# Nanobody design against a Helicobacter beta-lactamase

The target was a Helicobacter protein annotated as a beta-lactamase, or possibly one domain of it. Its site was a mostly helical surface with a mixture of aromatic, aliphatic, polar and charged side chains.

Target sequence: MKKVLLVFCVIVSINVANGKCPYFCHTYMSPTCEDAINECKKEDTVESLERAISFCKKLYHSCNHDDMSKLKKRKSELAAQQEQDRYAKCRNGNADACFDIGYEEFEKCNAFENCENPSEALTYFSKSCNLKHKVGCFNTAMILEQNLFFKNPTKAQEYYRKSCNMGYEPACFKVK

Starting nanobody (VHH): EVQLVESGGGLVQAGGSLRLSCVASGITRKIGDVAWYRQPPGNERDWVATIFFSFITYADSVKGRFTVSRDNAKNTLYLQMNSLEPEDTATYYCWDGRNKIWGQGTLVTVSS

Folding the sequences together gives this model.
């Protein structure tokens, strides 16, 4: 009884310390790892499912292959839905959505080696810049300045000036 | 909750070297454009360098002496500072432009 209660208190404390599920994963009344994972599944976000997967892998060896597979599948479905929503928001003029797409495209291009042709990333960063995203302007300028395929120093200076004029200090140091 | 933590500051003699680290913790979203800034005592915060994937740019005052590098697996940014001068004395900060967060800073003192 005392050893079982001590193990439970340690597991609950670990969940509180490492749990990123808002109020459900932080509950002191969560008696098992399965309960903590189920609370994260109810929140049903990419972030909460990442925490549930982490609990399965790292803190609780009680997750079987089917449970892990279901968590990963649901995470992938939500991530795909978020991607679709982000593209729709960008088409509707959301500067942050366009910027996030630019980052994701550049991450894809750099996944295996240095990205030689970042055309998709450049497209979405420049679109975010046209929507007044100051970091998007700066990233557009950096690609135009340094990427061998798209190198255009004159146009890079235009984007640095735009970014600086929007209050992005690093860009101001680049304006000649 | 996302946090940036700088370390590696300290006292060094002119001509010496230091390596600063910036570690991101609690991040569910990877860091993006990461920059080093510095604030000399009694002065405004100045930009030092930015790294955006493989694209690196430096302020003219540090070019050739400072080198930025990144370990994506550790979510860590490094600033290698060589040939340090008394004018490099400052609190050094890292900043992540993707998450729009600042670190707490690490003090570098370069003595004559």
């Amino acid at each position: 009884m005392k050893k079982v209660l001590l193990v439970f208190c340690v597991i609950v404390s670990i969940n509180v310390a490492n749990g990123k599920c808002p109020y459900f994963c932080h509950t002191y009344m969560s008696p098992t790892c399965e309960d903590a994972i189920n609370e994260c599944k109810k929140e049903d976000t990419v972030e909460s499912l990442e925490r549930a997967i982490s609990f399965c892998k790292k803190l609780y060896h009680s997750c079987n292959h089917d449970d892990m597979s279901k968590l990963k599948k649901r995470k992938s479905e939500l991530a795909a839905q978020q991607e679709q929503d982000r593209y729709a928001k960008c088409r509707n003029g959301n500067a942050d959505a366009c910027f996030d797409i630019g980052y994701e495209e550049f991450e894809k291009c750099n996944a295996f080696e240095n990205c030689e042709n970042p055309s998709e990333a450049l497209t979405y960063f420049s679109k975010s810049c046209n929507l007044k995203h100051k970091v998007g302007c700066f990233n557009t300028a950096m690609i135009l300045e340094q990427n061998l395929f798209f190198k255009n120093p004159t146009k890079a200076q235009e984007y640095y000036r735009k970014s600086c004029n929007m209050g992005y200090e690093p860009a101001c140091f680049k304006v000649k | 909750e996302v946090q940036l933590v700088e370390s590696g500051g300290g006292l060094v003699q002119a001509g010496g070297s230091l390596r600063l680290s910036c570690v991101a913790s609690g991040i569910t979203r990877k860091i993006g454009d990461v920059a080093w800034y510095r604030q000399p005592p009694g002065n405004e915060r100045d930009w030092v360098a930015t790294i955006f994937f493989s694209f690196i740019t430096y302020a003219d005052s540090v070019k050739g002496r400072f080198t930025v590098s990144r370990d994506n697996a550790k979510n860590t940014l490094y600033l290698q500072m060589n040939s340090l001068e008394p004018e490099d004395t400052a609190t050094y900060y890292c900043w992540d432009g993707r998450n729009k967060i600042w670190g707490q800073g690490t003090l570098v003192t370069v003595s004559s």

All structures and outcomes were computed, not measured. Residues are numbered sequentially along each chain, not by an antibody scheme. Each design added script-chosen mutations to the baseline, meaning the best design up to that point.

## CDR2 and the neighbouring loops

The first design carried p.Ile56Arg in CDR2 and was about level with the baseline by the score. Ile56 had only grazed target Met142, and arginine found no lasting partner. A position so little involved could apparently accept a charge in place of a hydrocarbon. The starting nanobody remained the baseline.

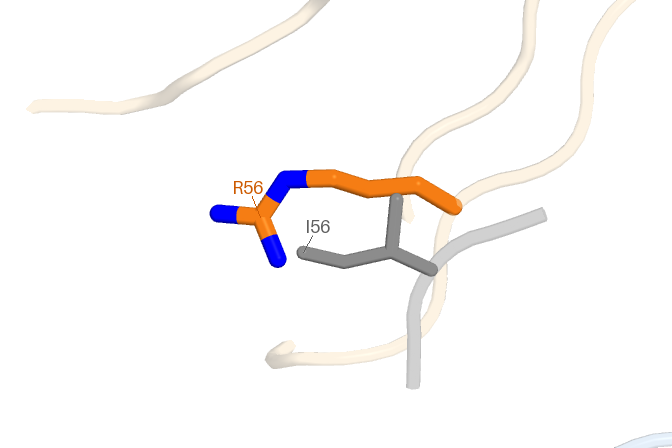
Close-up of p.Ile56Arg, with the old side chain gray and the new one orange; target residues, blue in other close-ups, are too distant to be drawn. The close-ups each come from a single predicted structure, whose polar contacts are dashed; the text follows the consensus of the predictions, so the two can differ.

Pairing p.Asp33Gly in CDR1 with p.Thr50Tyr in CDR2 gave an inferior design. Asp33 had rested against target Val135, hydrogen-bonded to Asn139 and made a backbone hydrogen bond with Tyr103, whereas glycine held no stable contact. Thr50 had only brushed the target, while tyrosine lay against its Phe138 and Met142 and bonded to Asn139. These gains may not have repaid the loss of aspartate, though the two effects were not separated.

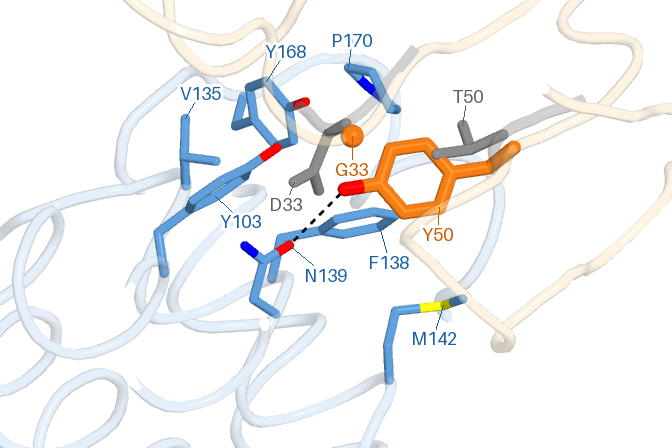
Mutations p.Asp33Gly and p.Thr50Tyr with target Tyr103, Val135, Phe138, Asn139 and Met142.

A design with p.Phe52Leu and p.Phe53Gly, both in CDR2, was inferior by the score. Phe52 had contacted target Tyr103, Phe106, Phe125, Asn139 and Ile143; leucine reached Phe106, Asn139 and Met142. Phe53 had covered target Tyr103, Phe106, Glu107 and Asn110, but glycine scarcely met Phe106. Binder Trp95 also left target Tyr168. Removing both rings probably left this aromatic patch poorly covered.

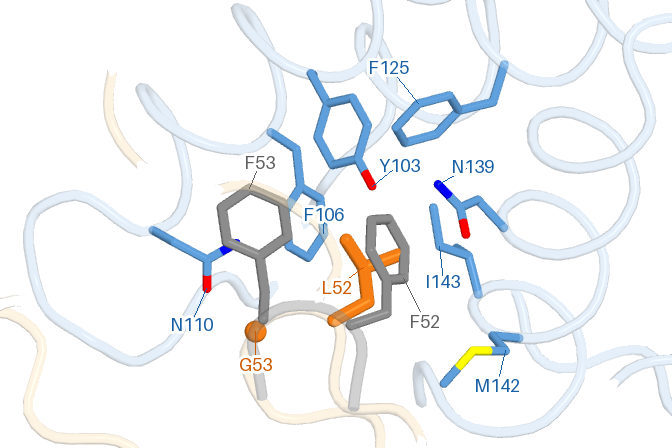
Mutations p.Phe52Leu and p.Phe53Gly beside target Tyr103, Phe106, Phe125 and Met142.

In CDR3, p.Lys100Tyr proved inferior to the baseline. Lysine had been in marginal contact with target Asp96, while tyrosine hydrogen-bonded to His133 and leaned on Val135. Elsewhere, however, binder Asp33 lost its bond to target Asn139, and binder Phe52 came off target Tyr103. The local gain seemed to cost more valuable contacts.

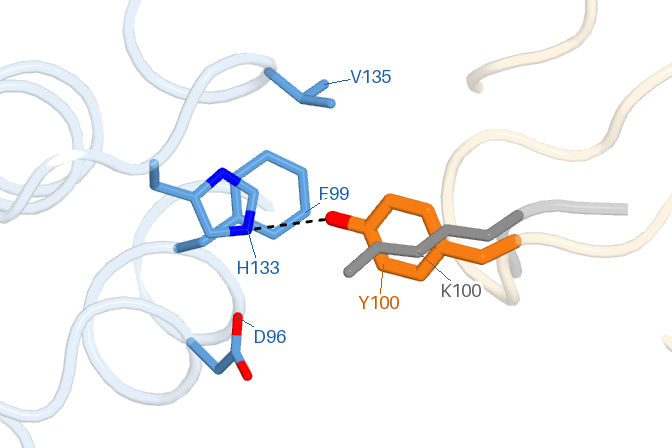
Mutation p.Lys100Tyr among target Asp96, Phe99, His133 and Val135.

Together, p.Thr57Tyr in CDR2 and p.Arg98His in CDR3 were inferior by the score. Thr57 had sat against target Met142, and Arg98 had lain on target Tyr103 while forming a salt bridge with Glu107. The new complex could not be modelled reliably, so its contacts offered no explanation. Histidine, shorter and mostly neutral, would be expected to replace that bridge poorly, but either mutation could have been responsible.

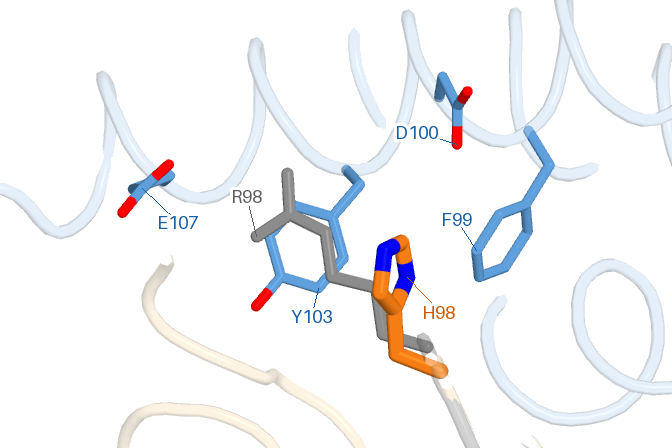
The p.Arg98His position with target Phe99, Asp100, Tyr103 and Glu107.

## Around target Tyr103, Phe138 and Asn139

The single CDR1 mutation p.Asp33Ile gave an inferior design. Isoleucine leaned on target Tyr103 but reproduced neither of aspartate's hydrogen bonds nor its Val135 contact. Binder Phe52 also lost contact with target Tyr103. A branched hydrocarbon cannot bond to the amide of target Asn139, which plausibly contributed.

+++++

ABOUT THIS EXERCISE:
Your reply should be a single number: the count of lines above that contain the word "Helicobacter".

ANSWER BOX:
2